We have escaped Facebook Jail! For three days and nights we rotted inside the rank hole of oblivion, unable to share our paranoia and recrimination with the rest of the world. Was it something we said?
We crawled through 500 yards of filth and came out the other side even meaner.
We do miss some of the guys we left behind: Red, Heywood, Tommy, Brooks (RIP) — and Donald Trump. (But NOT the Sisters!) The Facebook parole board stamped DENIED on The Donald’s application for early release. That means he’s locked up until at least 2023. Said he wasn’t “rehabilitated.”

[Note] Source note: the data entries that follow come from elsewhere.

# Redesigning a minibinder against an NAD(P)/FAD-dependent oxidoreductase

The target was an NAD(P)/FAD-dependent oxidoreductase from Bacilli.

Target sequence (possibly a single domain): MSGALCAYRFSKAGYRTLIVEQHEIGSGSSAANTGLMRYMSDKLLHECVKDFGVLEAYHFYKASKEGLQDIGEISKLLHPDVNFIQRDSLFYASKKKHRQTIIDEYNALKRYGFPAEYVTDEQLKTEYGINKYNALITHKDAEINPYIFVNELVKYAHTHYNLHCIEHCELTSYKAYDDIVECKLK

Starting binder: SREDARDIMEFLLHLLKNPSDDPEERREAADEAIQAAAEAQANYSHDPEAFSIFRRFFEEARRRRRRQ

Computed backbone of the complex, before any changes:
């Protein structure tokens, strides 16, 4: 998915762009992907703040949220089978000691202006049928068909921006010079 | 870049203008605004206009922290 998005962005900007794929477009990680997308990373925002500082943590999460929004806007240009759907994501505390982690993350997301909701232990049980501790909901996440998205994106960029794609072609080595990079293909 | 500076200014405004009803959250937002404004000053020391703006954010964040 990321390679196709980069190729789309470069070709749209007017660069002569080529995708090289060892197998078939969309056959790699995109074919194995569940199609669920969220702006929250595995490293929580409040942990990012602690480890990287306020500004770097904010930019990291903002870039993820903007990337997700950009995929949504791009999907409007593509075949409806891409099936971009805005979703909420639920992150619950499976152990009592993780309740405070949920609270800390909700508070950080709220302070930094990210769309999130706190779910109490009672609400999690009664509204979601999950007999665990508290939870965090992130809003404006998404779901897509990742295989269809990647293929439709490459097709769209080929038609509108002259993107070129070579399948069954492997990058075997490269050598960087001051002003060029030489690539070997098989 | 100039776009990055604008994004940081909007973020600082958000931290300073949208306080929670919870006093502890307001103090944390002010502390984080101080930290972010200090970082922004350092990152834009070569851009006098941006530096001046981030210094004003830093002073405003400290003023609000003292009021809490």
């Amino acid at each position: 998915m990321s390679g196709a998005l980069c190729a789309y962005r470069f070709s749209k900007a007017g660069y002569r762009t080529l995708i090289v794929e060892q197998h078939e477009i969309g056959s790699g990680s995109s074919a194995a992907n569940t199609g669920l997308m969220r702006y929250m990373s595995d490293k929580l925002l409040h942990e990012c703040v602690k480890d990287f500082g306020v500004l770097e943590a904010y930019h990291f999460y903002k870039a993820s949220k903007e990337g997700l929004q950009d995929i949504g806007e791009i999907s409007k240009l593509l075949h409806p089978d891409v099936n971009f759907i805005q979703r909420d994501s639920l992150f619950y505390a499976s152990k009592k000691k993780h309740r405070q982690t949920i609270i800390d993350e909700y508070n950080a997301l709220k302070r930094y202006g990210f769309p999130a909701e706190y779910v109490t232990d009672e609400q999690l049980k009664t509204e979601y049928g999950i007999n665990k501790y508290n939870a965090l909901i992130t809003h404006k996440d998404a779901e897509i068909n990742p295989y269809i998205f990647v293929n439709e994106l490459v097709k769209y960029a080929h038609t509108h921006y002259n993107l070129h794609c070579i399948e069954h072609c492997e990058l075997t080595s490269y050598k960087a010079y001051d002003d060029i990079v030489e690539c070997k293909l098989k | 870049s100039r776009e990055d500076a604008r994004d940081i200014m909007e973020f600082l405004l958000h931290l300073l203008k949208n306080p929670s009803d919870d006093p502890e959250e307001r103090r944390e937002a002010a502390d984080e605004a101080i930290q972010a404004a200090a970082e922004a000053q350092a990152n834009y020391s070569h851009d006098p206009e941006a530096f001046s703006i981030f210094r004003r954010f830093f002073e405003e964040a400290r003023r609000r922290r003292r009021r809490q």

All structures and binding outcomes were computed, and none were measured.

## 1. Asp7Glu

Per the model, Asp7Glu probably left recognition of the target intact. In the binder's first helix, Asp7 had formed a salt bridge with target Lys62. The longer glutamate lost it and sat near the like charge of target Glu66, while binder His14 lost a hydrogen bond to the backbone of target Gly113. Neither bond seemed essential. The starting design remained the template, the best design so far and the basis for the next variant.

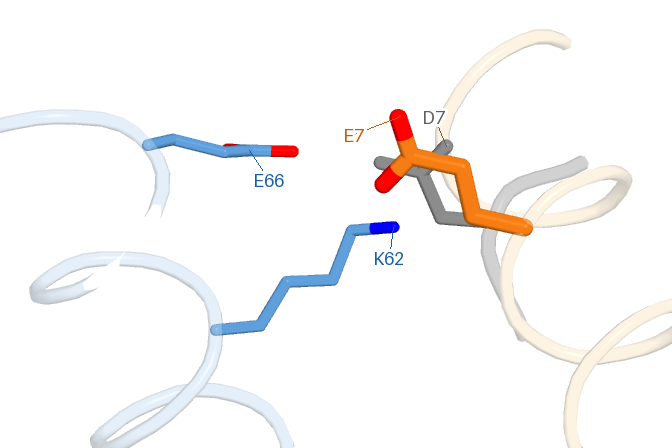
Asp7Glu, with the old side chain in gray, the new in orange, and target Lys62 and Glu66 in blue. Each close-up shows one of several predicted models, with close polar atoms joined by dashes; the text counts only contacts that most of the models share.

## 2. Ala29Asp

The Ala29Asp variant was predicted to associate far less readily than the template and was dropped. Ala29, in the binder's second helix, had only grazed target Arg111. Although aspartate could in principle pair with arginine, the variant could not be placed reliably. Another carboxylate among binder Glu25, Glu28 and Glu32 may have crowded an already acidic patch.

Didn’t help that Prisoner #45 — as he appears on the Facebook Jail roster — held a rally in the yard claiming that Nancy Pelosi framed him — that he is innocent. (Everyone in Facebook Jail is innocent, so he fit right in.) The yard was so stoked that they stormed the guardhouse, to no avail. You can’t call it an insurrection, since none of us had firearms. Although Red did scrounge a bottle of hair tonic, which we drank.
After that, on the daily hour in the courtyard, Inmate Trump would stare wistfully at our limited horizon and declare (arm pointed), “Mr. Zuckerberg, Tear Down These Walls.” Talk about a role reversal! But very presidential!

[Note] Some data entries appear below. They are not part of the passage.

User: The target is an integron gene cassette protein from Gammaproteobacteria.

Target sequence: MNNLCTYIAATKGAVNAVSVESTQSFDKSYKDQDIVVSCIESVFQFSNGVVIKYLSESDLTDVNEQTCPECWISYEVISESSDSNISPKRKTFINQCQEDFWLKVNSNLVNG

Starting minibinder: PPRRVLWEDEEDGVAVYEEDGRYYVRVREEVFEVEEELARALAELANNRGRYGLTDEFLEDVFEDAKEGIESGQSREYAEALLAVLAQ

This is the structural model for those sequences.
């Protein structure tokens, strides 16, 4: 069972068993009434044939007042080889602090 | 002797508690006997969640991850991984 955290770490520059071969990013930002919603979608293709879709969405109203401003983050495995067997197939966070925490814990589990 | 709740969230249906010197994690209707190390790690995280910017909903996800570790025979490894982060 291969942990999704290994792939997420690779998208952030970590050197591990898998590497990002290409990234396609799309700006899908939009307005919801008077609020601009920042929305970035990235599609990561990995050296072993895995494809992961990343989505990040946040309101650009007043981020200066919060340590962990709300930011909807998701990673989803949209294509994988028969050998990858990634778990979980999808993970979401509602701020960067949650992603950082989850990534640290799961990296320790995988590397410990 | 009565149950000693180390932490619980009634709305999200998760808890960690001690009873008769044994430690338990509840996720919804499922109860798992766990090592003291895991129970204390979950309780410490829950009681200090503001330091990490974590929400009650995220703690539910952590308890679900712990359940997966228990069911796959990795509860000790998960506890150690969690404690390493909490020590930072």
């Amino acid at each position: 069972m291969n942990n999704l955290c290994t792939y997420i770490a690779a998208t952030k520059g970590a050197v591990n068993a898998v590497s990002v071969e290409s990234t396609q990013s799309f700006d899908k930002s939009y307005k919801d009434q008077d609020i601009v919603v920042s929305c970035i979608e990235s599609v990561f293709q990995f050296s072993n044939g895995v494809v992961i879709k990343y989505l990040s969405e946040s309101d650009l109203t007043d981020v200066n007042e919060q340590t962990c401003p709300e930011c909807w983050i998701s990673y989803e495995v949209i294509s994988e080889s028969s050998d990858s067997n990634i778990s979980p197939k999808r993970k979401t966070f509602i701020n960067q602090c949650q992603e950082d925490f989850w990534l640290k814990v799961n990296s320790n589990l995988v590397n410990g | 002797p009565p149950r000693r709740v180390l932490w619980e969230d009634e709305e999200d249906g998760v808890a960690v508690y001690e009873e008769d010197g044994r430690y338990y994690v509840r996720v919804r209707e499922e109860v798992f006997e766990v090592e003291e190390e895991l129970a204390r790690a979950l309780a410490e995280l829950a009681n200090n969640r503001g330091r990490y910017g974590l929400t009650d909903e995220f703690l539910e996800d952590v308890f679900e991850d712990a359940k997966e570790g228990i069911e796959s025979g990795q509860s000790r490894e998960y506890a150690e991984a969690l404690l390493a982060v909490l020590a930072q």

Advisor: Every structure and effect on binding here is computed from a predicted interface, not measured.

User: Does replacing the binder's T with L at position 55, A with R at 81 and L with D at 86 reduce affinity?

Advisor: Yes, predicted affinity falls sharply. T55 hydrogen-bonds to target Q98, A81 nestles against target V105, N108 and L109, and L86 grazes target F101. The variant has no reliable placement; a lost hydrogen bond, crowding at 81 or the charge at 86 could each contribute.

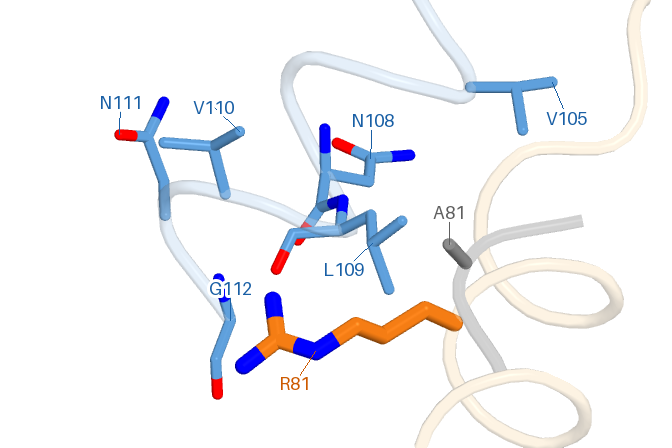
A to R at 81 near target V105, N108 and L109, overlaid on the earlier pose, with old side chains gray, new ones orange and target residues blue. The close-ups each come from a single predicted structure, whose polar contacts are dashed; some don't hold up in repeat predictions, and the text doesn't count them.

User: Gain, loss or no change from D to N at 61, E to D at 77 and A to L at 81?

Inmate #45 ingratiated himself to the warden by completely gutting the library that Andy Dufresne built. Turned it into an exclusive luxury lounge for senior Facebook employees. “On time and under budget” he liked to boast. It’s got a jacuzzi and a great view of the rock pile. At tax time, he does all the guards’ income tax appeals. Runs the warden’s fake charities. Made a You Tube video with Ron Johnson (a newbie) but we can’t find it.
Hope is a dangerous thing. Drive a man insane. Thinks he’ll get out in August and be restored to his rightful place. “But first, I’m going to Wyoming to ‘settle some business.’” That might explain the Liz Cheney poster in his cell.
We left directions with Prisoner #45 for a certain rock on a fence line in Maricopa County AZ. There he will find thousands of ballots (no bamboo) marked “Trump/Pence.” Fake, of course. But then, there’s that thing about hope.
Blaska’s Bottom Line: Like they say, either get busy living or get busy recounting ballots.